The judge’s order means Kinder Morgan investors will vote on the deal Nov. 20, but it doesn’t stop the litigation. The judge didn’t dismiss the case or make any rulings on its core claims.

“We’re gratified by the court’s decision and look forward to the special meeting and the vote, and we anticipate closing the deal by Thanksgiving,” said Larry Pierce, a spokesman for Kinder Morgan.

Attorneys for the plaintiffs were could not be reached for comment Wednesday.

Kinder Morgan in August announced it would bring its separate units together to create a pipeline and storage terminal operator worth more than $100 billion on the stock market.

The deal, one of the biggest energy transactions in U.S. history, would eliminate large payments that its subordinate partnerships now pay to the parent company, which consumed much of the capital the company says it needs to grow.

“If we put all these together, we can reduce that cost of capital and we can grow faster, and provide a simpler story to our investors,” Kinder had said in an interview with Fuelfix in August. “We’ve got a lot of fertile ground to plow.”

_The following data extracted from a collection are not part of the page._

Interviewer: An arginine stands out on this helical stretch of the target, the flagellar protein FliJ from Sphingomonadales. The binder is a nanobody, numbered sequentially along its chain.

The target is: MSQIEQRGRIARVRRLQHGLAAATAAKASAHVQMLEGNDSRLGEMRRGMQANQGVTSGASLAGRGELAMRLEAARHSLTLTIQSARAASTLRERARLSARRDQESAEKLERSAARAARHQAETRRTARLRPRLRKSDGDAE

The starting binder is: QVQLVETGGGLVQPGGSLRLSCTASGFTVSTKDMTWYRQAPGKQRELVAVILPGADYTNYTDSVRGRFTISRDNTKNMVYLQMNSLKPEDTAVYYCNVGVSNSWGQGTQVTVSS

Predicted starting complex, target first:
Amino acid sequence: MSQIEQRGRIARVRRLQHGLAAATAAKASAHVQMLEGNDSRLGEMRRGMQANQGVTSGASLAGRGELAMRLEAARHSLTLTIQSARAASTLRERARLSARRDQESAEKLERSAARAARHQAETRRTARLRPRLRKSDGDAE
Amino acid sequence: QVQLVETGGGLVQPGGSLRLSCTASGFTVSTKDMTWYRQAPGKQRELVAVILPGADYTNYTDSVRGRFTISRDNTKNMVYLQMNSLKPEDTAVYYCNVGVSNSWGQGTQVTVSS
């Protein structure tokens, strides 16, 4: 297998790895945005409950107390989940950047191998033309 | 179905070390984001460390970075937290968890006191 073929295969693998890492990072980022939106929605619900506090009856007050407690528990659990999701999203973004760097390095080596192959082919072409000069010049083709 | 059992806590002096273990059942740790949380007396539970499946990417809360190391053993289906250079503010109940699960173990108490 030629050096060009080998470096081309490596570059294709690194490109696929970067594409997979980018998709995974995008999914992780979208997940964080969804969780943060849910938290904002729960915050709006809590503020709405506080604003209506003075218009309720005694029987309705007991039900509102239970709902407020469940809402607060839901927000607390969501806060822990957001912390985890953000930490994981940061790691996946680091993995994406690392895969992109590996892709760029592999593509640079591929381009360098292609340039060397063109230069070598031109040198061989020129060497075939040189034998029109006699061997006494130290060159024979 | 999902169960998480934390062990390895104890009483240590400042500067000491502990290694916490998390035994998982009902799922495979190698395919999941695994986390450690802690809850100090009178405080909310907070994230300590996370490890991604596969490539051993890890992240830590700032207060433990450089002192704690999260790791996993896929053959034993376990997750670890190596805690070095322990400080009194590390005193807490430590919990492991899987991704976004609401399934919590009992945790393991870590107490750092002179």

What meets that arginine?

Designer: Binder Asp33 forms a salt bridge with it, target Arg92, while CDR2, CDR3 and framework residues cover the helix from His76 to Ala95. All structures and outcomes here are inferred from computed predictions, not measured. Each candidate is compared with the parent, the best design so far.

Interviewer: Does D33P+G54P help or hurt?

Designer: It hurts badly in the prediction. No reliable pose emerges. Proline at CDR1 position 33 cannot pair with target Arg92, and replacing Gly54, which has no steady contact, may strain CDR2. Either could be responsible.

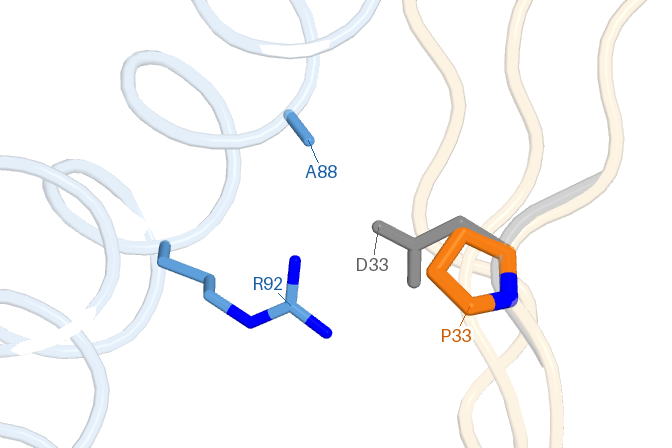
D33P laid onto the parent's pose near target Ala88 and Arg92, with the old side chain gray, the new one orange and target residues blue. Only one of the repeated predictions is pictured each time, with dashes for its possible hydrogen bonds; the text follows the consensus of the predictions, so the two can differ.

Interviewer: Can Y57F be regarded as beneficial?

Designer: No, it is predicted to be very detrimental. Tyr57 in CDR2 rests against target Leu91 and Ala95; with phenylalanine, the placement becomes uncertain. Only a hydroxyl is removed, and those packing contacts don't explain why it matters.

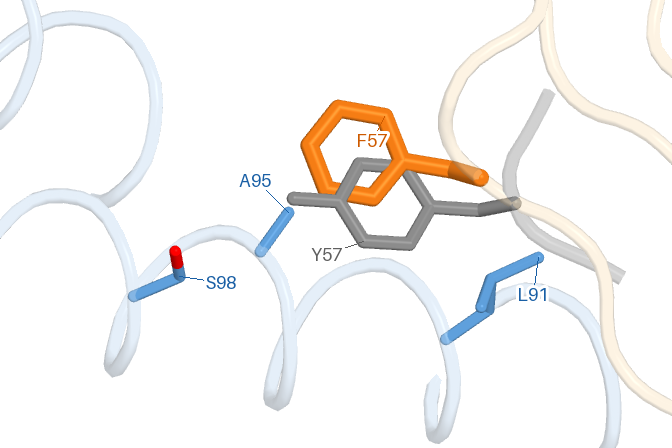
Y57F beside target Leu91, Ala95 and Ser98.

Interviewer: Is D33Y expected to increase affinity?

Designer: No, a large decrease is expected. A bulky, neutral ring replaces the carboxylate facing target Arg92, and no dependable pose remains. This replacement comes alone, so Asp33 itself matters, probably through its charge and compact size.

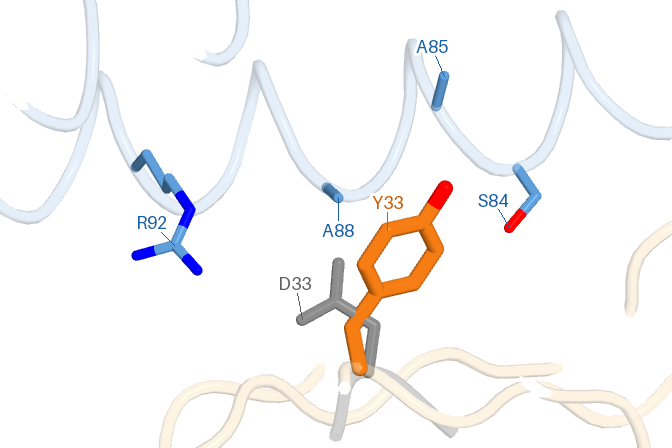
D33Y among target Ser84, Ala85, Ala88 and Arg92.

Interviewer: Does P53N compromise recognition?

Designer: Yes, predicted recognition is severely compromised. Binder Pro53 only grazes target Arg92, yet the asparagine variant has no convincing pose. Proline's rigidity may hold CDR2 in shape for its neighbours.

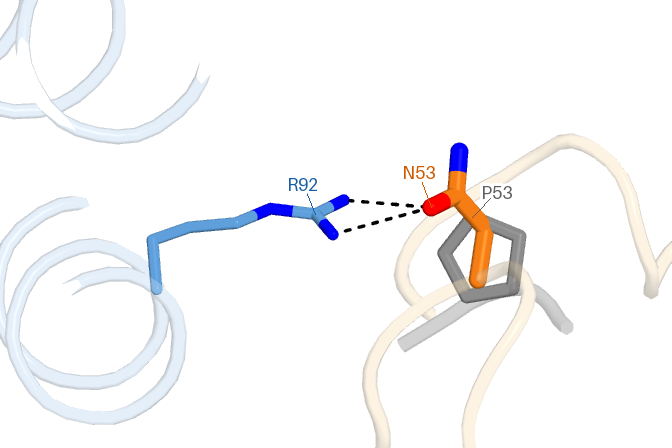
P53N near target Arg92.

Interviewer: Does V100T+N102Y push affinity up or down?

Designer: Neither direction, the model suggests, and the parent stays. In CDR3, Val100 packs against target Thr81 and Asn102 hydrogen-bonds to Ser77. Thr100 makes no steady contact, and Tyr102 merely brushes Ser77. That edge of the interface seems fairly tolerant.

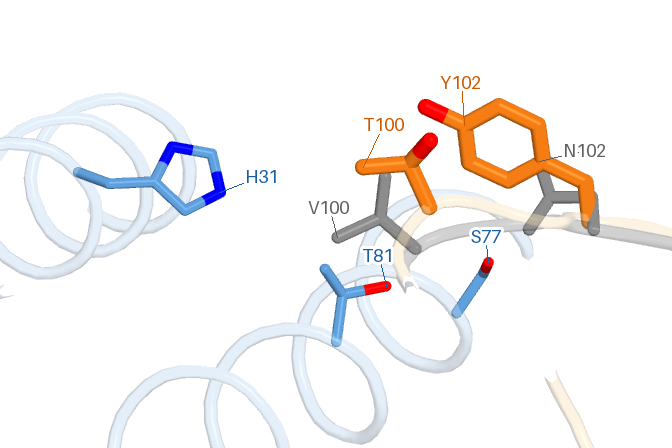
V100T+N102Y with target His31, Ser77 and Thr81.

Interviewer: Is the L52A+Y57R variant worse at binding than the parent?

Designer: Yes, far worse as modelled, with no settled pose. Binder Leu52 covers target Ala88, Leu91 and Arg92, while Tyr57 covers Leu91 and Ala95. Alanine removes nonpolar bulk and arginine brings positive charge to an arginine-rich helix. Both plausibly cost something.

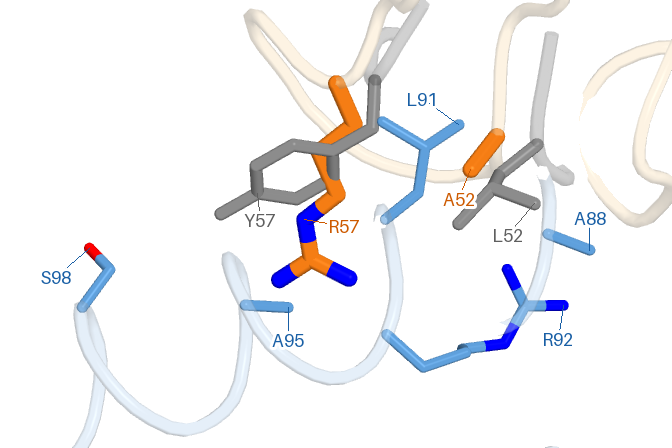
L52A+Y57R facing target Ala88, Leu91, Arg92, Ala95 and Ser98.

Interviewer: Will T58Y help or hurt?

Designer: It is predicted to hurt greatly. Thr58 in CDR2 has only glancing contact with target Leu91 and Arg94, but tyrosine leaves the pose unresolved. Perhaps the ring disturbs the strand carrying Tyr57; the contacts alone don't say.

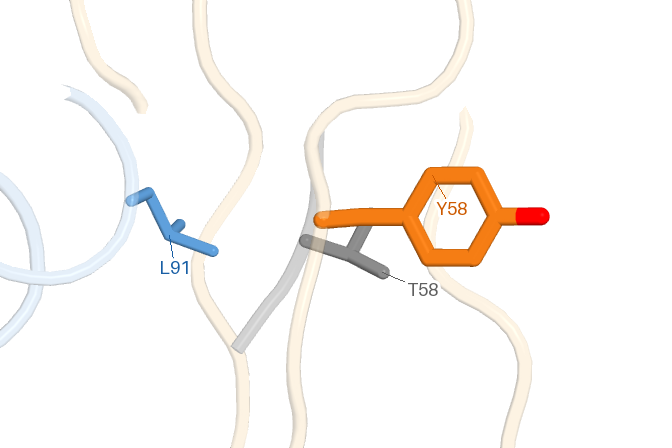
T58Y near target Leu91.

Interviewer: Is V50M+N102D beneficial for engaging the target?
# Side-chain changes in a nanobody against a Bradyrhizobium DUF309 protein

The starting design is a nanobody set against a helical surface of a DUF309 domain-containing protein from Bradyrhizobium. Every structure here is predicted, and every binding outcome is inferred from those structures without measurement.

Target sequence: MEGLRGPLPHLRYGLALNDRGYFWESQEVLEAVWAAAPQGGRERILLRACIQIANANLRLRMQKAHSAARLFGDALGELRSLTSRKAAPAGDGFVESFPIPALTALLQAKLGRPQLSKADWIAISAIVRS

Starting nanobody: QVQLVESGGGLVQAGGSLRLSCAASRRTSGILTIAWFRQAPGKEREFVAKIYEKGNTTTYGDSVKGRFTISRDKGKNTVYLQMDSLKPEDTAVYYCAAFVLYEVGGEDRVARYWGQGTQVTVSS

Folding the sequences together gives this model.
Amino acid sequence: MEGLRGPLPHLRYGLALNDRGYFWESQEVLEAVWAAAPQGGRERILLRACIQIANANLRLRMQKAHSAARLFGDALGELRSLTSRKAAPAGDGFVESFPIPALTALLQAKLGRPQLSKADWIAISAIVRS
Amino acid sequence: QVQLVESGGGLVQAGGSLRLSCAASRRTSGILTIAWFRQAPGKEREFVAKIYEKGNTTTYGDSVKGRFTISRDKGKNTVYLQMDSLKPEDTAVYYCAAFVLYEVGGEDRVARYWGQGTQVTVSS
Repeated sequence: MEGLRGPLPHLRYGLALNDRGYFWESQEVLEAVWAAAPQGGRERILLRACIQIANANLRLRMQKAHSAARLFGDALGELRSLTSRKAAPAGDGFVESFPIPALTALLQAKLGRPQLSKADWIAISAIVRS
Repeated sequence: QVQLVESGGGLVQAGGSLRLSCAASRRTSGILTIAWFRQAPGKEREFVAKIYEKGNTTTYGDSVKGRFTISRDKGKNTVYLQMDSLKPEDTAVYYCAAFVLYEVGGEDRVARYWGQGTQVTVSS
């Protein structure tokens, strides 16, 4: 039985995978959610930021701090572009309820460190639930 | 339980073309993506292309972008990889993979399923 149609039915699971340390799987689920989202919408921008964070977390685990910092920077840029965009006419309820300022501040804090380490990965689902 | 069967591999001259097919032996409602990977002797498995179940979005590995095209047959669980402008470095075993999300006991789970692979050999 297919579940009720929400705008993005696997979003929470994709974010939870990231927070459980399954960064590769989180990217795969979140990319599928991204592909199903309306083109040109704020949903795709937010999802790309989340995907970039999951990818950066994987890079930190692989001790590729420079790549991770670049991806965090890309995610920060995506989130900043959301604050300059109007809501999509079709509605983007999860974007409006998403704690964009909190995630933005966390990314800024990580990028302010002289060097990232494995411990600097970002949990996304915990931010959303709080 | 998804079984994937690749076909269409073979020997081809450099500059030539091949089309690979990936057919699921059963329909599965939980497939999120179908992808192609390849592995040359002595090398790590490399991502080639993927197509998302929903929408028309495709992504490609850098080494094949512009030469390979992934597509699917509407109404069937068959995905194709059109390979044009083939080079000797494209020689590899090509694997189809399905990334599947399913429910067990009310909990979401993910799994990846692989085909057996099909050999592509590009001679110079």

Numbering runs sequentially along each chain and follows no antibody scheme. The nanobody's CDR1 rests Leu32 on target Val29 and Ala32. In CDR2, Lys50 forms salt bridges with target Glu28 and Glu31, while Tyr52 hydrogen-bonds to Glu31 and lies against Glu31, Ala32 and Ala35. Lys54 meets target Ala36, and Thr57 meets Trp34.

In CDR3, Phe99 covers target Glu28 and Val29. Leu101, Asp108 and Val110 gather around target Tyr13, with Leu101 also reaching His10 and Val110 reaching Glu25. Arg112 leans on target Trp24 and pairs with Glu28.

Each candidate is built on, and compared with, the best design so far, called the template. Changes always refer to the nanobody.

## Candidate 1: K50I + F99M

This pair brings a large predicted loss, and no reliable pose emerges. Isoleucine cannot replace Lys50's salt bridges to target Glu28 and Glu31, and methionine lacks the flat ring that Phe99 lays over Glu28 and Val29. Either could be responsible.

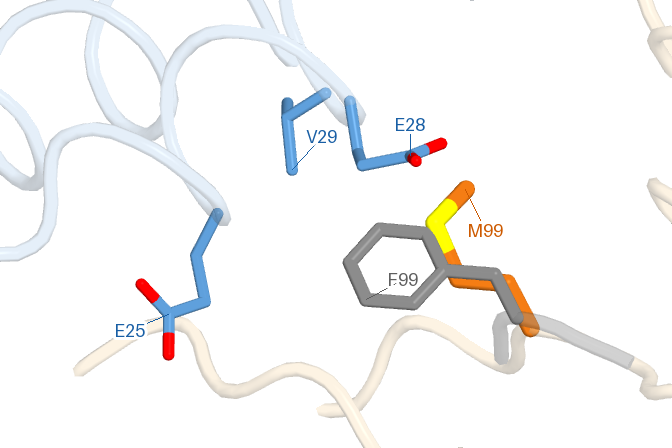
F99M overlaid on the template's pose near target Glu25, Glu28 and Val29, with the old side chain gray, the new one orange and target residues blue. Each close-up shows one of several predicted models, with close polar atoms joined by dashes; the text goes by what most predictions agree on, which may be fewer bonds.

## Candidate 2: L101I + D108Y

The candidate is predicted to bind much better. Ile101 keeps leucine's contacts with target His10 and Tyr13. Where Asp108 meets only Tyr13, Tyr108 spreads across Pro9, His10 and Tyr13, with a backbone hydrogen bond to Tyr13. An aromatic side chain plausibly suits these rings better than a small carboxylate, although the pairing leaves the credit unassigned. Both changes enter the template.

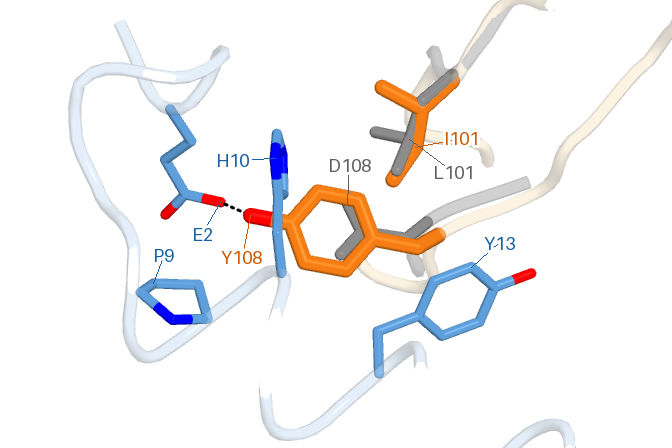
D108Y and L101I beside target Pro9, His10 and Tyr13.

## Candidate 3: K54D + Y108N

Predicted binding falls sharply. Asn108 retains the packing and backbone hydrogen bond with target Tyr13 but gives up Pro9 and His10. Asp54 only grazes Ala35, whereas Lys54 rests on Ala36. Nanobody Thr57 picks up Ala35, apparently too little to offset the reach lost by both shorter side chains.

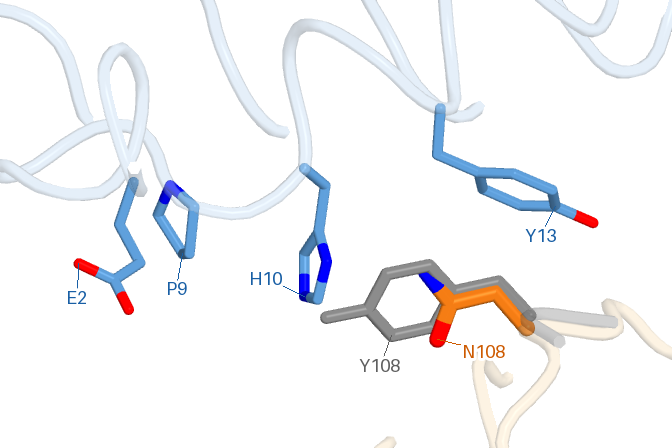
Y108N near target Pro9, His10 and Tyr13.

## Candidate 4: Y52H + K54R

Investors claimed in the lawsuit that unit holders in Kinder Morgan Energy Partners, the main pipeline partnership, would effectively see a 4 percent loss, or negative premium, on the deal after taxes. That firm is a master limited partnership, a corporate structure required to pay investors all of the income it doesn’t need for operations. Quarterly distributions are tax-deferred.

Later, the plaintiffs asked for a preliminary injunction on the vote this month, arguing the deal required higher voting thresholds because it would convert the units into cash or stock. They also said it was unfair because the merger will trigger taxes.

Delaware State Judge J. Travis Laster reasoned the deal only requires the votes of a majority of the partnership units, and not the higher standards the plaintiffs claimed were required. He said the plaintiffs owned a combined 26,000 units worth $2.4 million on Wednesday.